→ Task prompt: From the entries below, gather each line containing the word "near".

Items listed in a dataset:
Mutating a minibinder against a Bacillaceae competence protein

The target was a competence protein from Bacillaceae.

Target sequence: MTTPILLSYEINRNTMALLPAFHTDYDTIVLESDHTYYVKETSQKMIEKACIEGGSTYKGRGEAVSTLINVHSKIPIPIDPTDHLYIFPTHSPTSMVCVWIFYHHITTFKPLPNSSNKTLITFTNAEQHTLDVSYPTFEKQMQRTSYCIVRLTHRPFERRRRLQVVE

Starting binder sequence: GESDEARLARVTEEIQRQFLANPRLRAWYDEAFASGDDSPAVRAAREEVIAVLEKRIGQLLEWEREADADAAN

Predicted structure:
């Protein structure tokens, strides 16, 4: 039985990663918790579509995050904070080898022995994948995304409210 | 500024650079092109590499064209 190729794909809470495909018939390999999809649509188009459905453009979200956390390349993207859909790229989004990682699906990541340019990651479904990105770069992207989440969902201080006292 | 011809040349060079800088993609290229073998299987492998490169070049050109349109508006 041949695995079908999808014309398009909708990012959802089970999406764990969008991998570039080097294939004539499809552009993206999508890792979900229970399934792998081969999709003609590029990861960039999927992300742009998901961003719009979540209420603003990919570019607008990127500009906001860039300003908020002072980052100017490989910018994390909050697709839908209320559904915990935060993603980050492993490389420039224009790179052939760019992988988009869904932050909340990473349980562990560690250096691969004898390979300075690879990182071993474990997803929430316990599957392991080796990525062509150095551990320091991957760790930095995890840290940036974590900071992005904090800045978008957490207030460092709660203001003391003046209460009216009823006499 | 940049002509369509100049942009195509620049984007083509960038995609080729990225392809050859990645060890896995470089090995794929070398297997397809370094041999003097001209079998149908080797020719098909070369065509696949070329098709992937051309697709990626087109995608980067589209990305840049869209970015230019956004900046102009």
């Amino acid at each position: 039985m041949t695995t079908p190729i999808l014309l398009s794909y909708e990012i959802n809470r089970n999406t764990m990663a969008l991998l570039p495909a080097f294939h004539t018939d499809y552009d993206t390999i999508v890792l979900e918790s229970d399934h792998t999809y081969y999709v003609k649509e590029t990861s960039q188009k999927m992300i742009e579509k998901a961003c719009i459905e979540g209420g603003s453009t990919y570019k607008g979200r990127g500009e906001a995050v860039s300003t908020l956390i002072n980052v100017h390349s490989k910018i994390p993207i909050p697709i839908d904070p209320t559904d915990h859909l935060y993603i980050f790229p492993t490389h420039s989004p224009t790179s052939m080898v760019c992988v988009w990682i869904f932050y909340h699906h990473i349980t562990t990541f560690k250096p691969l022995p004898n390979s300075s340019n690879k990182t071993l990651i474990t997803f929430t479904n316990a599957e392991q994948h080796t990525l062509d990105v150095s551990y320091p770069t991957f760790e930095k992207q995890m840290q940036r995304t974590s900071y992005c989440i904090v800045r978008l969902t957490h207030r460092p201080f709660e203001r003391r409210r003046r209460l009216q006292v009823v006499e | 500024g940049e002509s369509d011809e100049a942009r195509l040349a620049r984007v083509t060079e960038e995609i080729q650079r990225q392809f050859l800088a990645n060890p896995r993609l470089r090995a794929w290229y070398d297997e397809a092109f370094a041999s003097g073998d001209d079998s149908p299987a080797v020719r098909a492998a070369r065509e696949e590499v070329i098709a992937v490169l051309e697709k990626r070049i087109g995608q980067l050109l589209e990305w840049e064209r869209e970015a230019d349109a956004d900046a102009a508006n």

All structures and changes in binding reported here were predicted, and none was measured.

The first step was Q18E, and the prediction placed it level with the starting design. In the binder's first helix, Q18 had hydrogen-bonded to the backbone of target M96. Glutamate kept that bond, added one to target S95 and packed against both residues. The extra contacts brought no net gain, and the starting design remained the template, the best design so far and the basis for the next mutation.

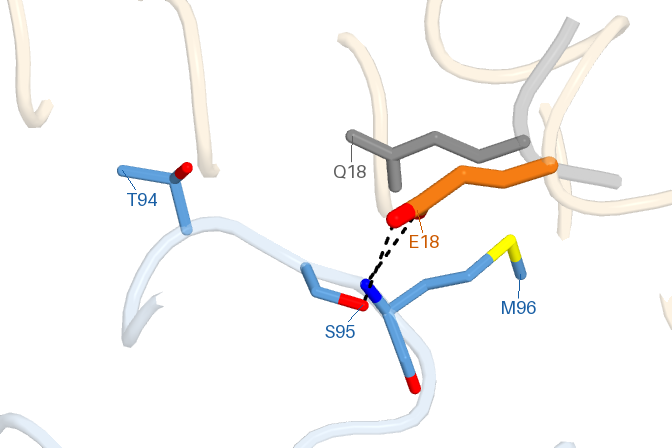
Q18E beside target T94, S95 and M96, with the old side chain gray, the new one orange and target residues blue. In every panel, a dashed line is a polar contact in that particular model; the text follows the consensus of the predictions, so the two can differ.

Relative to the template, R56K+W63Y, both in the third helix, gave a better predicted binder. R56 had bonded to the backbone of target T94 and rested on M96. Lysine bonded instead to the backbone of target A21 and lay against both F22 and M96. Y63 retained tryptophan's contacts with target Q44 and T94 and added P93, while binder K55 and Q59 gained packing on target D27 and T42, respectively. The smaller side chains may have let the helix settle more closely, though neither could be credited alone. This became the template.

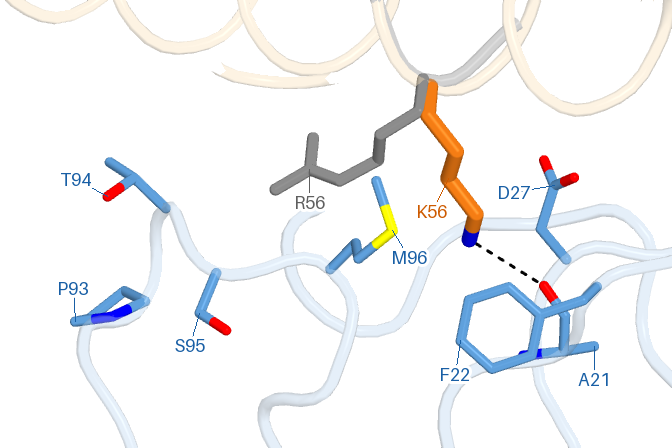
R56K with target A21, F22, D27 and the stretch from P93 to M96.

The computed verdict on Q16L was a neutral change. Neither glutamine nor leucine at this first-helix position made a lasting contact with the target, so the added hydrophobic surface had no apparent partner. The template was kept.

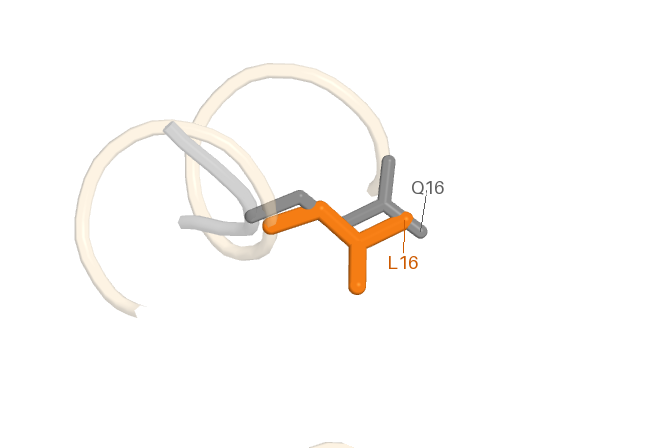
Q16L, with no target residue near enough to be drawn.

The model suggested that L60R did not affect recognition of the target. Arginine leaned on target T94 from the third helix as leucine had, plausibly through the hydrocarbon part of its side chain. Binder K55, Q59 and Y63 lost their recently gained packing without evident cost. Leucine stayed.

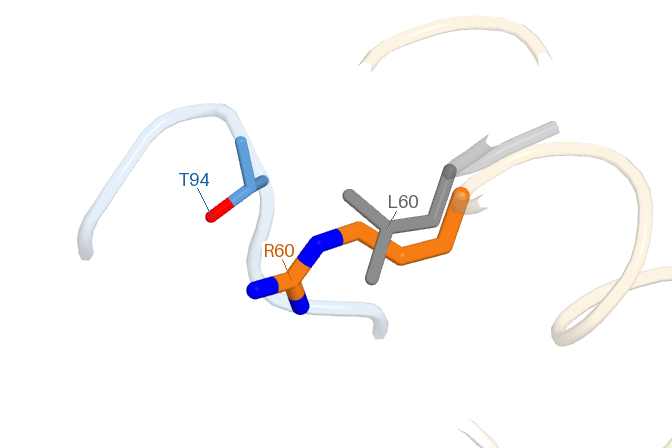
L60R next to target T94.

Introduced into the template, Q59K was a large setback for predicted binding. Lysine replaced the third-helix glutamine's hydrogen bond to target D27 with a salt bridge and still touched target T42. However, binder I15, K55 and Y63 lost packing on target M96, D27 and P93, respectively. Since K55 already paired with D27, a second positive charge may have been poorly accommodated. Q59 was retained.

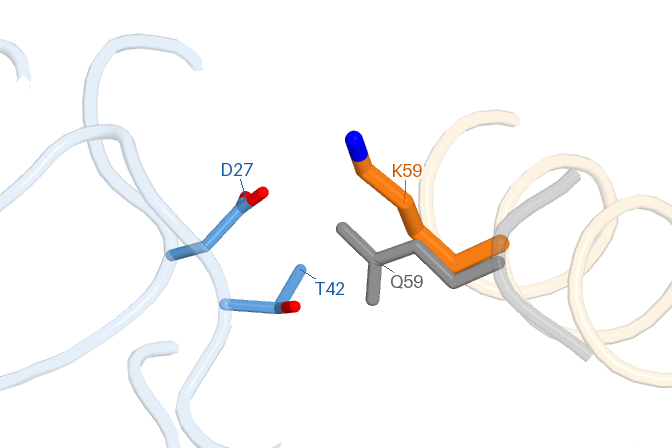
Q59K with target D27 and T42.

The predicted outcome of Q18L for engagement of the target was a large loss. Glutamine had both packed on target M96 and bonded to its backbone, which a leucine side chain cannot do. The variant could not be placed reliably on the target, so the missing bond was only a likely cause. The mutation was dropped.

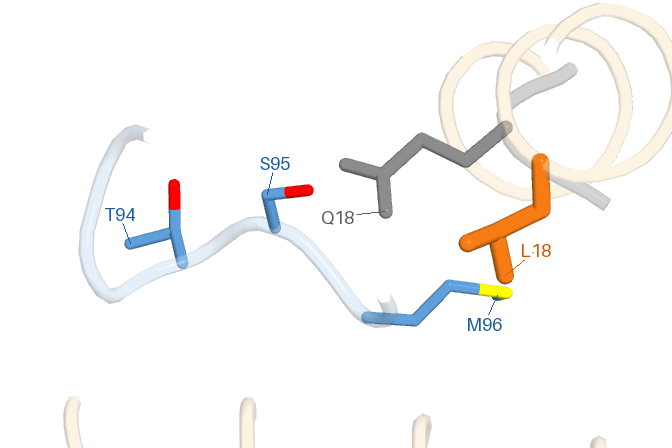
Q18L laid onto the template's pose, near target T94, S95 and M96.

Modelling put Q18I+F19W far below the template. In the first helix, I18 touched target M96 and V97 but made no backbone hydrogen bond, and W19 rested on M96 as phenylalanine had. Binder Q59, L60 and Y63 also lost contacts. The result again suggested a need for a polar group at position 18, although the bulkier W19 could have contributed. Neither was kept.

→ Response to this exercise:
Q16L, with no target residue near enough to be drawn.
Q18L laid onto the template's pose, near target T94, S95 and M96.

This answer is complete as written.